Exonerated Inmate Begins His New Life
Man Freed After 23 Years in Prison Ready to Start Over

July 21, 2006
Belleville News-Democrat

ST. LOUIS - Just a little over a week ago, Johnny Briscoe met with his sister and mother in the visiting area at the state prison in Charleston and admitted he was depressed at the prospect that he might never get out of prison.

For years, Briscoe had proclaimed he didn't commit the 1982 rape in the St. Louis suburb of Maryland Heights. His appeals fell on deaf ears, and his requests for parole were ignored.

On Thursday, Briscoe was again surrounded by his mother and sister, this time at a news conference, a day after his release after DNA evidence proved he didn't commit the crime.
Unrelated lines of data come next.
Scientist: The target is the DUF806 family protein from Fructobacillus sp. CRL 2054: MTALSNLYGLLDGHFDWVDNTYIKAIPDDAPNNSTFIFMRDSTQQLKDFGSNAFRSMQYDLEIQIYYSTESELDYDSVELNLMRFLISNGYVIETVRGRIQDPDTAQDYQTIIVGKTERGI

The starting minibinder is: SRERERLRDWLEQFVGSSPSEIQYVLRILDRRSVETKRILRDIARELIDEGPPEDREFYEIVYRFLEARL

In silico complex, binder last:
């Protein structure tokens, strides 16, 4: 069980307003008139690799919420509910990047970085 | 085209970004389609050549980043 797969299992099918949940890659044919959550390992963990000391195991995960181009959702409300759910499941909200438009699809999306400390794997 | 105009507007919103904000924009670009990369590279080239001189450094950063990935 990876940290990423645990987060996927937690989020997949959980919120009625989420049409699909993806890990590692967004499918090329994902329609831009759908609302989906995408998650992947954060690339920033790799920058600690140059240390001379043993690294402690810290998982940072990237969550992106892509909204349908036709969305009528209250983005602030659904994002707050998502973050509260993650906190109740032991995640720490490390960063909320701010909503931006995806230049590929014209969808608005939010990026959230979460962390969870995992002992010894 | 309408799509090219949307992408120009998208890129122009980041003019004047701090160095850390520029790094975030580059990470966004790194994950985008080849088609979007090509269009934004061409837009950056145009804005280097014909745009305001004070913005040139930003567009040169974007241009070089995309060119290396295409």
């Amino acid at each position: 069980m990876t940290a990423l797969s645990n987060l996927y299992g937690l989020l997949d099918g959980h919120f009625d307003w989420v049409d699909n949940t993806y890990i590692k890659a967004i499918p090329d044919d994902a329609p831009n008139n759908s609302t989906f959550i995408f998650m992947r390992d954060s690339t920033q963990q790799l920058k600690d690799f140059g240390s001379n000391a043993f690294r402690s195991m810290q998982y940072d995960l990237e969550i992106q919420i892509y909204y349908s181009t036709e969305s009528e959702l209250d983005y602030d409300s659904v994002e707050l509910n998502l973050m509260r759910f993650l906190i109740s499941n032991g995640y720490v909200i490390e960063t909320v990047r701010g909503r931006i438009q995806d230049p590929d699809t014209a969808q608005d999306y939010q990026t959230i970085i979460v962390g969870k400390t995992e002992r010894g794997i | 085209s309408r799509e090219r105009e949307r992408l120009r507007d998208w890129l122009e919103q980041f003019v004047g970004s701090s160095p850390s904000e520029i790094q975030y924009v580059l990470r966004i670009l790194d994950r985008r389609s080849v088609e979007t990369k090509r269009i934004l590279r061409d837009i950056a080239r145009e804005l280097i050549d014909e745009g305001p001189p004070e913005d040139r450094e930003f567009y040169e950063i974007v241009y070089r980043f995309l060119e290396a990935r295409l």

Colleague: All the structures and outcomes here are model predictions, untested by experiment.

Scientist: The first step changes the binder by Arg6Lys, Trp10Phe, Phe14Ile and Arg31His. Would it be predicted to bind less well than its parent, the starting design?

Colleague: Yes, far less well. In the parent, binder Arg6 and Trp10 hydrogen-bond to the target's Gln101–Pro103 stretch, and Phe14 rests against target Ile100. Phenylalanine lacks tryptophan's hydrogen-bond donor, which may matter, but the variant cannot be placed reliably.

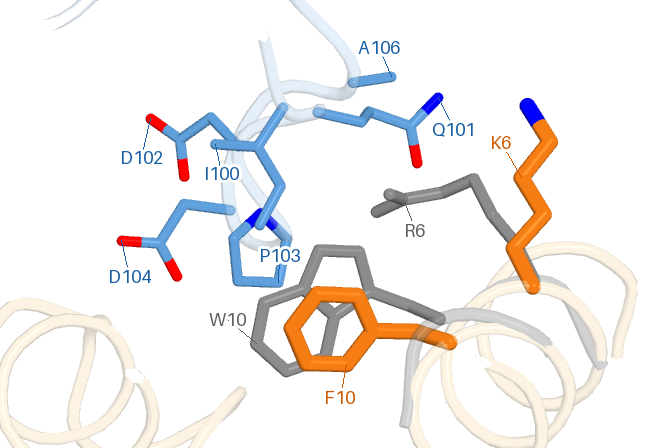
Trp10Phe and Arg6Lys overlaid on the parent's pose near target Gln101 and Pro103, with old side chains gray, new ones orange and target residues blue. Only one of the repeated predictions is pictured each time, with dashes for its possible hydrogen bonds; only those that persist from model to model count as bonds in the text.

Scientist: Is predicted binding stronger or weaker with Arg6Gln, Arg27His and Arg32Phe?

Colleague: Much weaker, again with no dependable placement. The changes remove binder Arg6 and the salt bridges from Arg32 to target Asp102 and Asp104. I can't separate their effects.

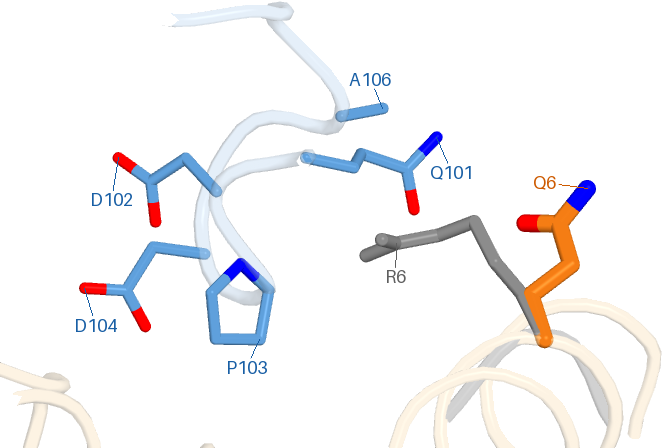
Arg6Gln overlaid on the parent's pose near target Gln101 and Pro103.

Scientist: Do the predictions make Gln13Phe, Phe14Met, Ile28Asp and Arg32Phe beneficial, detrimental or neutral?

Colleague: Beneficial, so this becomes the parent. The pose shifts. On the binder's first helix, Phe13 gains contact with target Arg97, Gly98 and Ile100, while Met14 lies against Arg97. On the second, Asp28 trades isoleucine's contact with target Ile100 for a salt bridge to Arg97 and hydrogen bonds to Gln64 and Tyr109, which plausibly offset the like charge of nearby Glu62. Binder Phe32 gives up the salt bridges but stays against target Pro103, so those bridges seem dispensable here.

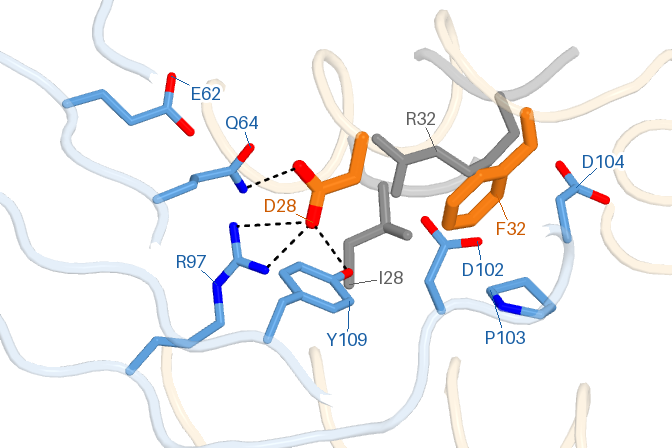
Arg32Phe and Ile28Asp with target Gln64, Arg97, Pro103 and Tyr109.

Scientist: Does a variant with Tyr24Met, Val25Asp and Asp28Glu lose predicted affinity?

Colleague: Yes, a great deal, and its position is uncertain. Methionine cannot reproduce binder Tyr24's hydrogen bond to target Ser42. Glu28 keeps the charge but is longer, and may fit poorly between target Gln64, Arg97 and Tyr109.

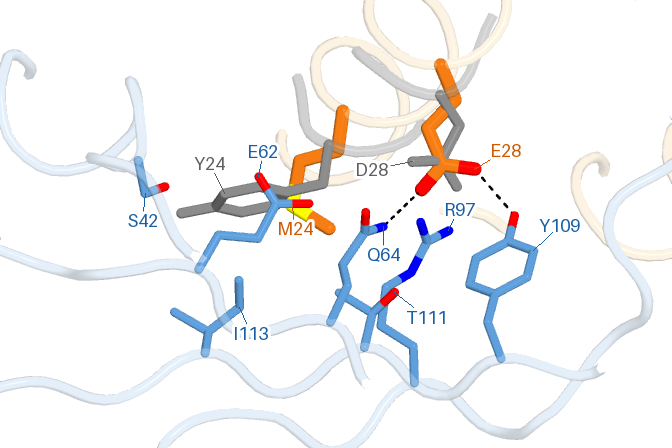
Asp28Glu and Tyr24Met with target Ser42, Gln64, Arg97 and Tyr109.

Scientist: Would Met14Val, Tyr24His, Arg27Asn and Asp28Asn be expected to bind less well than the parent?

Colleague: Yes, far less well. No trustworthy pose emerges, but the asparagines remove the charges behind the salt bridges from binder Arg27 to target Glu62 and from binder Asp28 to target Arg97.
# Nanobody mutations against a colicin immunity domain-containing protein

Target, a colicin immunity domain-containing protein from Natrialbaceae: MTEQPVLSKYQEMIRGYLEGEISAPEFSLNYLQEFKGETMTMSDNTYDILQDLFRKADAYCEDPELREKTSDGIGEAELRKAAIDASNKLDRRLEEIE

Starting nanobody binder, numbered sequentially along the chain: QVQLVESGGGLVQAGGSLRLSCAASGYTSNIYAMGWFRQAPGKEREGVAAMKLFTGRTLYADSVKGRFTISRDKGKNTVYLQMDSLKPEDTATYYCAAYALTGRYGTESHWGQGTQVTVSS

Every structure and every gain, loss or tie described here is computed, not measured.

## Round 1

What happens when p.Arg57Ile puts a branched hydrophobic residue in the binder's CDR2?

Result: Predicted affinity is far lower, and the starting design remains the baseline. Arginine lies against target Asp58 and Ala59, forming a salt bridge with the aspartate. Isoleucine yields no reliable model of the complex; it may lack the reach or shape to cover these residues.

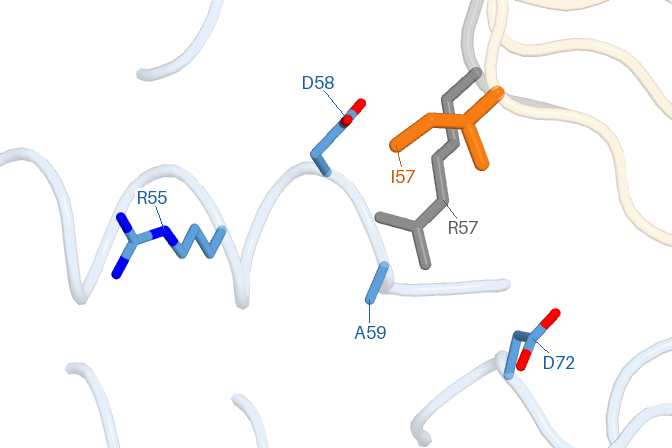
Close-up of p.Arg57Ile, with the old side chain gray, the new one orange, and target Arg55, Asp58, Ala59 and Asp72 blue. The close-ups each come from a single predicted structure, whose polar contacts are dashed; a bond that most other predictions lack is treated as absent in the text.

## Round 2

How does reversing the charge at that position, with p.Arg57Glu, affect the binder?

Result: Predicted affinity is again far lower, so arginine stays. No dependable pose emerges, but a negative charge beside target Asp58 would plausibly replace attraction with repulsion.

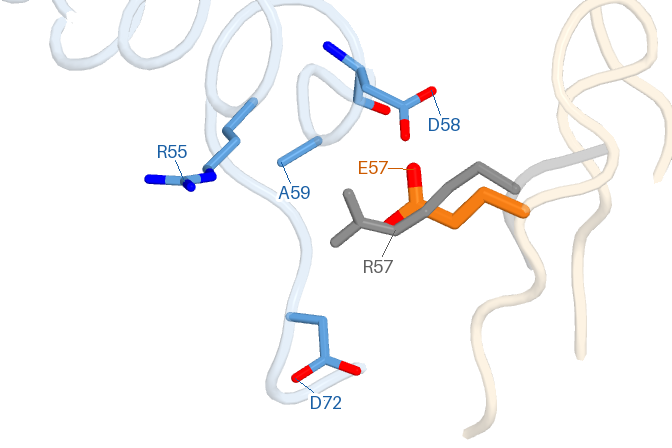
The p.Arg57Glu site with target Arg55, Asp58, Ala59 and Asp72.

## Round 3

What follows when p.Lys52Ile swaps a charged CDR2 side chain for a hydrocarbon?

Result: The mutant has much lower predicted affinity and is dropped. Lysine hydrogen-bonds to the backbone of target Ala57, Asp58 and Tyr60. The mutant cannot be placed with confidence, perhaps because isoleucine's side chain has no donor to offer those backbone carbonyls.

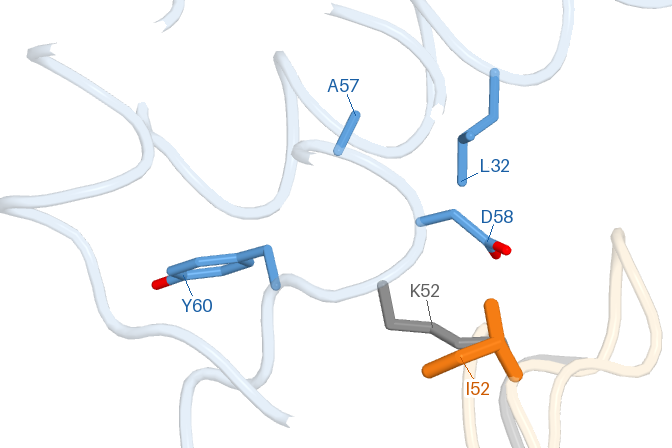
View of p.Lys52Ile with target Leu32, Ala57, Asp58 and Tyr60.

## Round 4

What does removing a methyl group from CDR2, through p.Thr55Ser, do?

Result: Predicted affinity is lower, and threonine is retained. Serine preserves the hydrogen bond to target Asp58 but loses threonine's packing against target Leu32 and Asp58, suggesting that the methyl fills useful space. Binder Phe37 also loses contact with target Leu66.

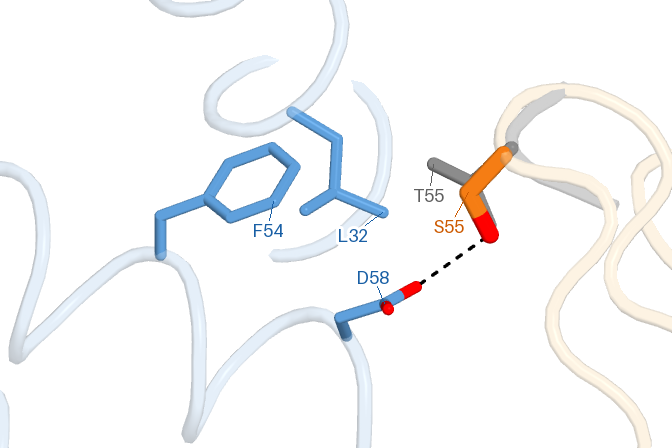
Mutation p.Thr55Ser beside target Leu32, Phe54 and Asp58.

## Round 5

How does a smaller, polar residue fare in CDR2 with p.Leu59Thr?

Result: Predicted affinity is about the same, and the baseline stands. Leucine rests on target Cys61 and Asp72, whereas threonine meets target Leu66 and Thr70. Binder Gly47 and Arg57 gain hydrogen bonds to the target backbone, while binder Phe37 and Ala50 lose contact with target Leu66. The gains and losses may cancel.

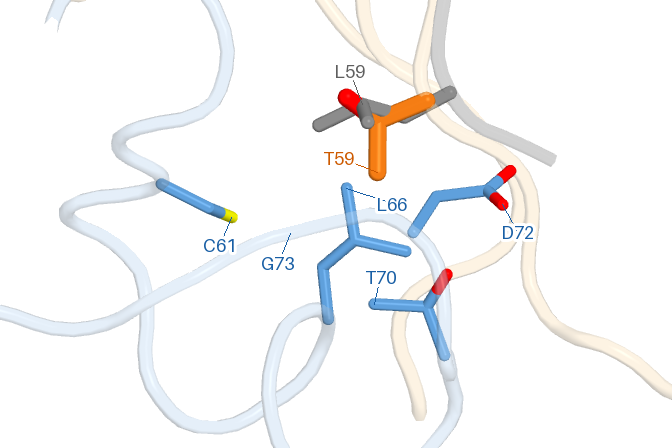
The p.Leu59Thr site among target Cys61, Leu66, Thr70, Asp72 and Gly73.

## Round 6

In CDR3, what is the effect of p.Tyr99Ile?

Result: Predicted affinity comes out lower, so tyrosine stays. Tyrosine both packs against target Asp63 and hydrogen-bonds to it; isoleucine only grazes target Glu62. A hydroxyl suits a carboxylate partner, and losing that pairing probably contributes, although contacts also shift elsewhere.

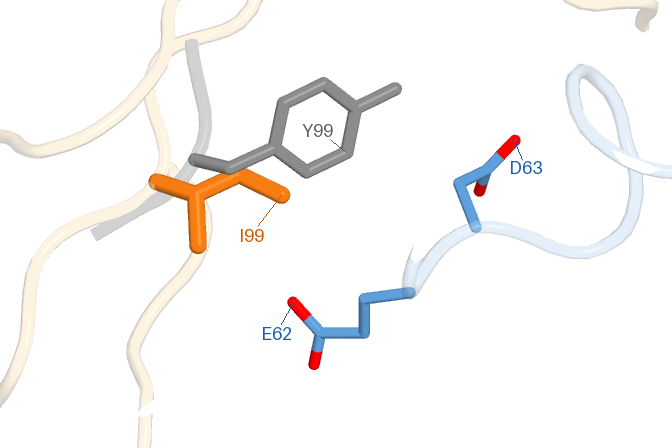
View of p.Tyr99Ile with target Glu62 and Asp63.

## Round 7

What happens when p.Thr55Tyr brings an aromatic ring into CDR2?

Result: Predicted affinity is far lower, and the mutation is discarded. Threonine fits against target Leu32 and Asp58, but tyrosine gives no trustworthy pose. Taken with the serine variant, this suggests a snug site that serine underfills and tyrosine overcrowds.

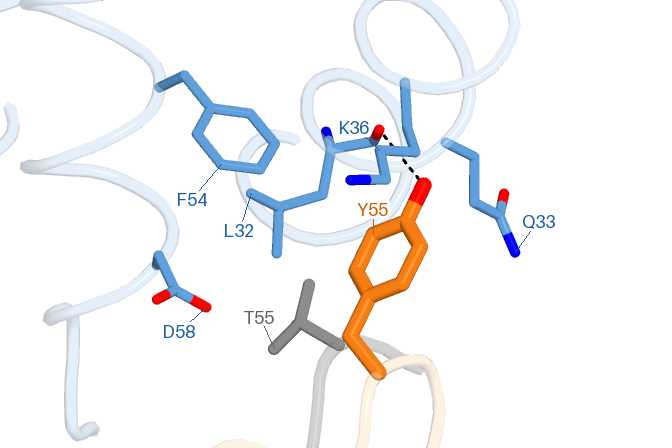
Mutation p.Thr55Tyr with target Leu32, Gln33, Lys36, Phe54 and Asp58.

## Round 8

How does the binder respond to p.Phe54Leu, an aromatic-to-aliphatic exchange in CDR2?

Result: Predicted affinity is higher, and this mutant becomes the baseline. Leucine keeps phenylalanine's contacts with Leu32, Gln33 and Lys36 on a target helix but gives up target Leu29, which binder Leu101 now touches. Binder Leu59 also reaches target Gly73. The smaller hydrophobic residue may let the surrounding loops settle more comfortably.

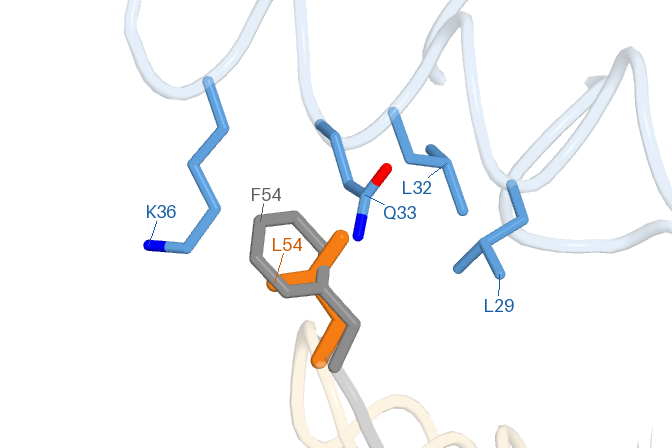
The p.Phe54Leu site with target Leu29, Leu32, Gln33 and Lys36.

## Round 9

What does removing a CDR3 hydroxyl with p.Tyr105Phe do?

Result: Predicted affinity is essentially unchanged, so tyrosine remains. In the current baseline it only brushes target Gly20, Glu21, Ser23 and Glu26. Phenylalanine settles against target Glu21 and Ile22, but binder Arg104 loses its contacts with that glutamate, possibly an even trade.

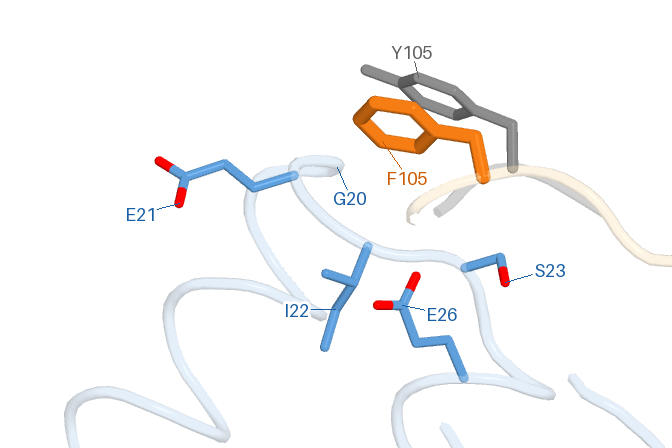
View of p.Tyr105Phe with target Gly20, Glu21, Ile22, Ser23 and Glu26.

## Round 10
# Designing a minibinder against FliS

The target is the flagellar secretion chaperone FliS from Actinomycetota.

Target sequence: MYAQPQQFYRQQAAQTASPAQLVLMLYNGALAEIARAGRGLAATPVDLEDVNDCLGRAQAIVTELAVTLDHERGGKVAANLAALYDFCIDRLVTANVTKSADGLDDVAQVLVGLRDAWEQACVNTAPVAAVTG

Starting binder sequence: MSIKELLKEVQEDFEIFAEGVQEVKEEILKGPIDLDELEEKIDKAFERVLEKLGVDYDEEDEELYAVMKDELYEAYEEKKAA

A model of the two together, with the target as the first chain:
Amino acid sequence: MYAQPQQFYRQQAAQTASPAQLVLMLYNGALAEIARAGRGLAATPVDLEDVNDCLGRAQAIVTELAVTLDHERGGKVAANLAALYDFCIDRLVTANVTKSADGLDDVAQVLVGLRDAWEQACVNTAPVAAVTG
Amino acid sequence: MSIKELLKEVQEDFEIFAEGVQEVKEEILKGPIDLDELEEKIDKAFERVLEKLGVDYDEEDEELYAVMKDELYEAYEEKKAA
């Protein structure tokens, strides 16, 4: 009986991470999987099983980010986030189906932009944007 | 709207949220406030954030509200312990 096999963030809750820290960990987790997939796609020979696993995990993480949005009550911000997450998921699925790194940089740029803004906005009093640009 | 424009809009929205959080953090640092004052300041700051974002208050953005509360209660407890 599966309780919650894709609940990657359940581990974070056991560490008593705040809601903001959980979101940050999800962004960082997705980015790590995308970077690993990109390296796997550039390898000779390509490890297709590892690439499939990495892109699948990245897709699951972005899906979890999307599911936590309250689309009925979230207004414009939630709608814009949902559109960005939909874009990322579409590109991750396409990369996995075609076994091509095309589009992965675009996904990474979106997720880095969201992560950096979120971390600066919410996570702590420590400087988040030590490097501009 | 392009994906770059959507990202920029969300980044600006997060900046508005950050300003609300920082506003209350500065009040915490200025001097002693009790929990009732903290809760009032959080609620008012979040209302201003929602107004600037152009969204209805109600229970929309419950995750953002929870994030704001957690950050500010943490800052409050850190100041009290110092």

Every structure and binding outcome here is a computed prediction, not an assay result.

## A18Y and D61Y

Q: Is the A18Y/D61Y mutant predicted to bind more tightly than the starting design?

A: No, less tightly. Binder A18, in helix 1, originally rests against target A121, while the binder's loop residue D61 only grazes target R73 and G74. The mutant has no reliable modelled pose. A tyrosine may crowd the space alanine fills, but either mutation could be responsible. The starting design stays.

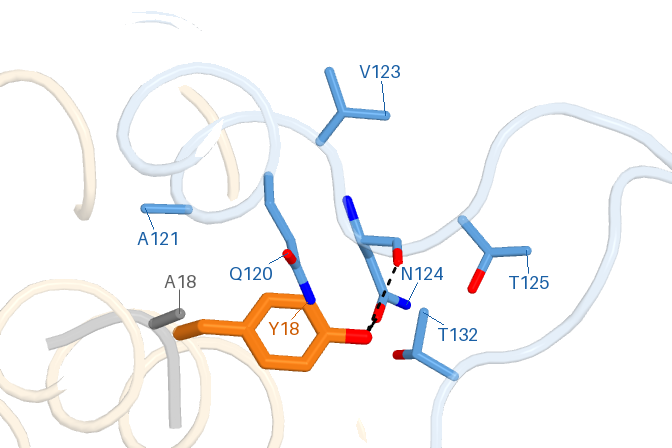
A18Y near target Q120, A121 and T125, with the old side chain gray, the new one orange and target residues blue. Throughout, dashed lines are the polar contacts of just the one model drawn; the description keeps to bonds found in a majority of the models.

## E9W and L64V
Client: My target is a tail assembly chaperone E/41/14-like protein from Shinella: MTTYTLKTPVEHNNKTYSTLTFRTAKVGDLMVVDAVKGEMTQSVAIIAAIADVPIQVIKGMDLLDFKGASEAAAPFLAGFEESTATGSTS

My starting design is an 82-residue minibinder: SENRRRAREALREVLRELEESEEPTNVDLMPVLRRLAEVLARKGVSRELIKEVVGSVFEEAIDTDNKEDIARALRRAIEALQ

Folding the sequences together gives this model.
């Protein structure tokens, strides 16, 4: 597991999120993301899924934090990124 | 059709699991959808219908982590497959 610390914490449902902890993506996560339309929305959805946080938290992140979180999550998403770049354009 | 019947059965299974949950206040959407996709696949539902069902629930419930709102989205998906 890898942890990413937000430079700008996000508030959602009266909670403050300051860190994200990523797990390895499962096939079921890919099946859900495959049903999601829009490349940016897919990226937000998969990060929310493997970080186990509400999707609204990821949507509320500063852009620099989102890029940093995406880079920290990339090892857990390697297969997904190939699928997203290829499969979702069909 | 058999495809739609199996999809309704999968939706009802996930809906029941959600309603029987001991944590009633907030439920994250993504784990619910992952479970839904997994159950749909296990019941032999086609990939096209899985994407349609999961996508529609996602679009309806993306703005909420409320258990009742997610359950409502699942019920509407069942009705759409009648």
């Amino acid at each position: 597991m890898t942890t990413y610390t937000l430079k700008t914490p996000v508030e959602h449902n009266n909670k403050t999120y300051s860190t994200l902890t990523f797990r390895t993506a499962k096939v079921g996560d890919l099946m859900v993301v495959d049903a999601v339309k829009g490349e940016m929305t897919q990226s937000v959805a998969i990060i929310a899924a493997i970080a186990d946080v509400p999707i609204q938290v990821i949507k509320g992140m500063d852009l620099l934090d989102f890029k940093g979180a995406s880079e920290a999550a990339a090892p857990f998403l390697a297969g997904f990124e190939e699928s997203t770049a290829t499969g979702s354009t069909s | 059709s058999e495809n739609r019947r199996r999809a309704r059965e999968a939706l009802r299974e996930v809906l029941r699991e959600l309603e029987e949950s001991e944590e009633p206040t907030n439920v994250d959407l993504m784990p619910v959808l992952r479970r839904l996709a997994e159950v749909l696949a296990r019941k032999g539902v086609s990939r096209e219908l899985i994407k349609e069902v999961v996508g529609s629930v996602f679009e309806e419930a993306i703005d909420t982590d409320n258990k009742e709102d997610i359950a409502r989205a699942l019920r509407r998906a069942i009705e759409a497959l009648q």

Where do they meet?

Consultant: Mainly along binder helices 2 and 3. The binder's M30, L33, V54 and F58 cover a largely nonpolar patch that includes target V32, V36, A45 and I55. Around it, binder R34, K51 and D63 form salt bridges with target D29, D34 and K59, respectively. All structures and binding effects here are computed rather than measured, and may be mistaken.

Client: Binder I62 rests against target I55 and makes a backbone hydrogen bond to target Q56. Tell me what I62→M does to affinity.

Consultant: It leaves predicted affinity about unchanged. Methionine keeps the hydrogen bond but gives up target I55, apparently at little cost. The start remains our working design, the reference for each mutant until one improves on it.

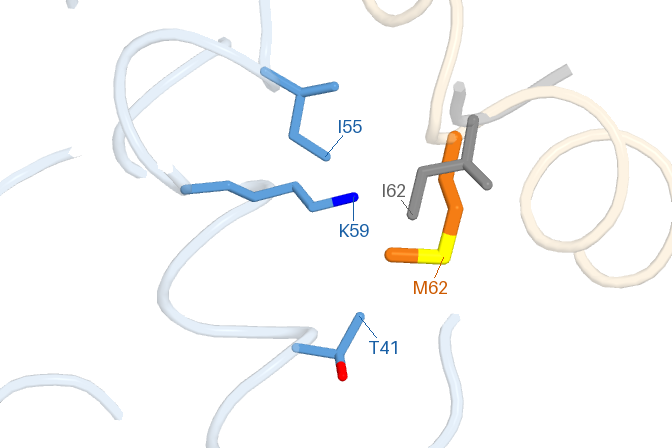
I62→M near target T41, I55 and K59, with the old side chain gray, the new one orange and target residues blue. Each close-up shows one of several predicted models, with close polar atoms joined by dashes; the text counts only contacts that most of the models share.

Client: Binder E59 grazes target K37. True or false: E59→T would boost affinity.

"I am saddened for the all the I spent in which my family -- my children, my grandchildren -- I never got a chance to hold them," Briscoe, now 52, said, often pausing to halt the tears. "It's been a long, hard struggle, but I held strong."

Briscoe spent Wednesday at his mother's home in St. Louis. He slept little but enjoyed home cooking -- chicken, fish, even egg-foo young. Mostly, he was just happy to be home.

"There's not enough money in the world to compensate me for what I lost. Precious time has passed that I could have spent with my family," he said.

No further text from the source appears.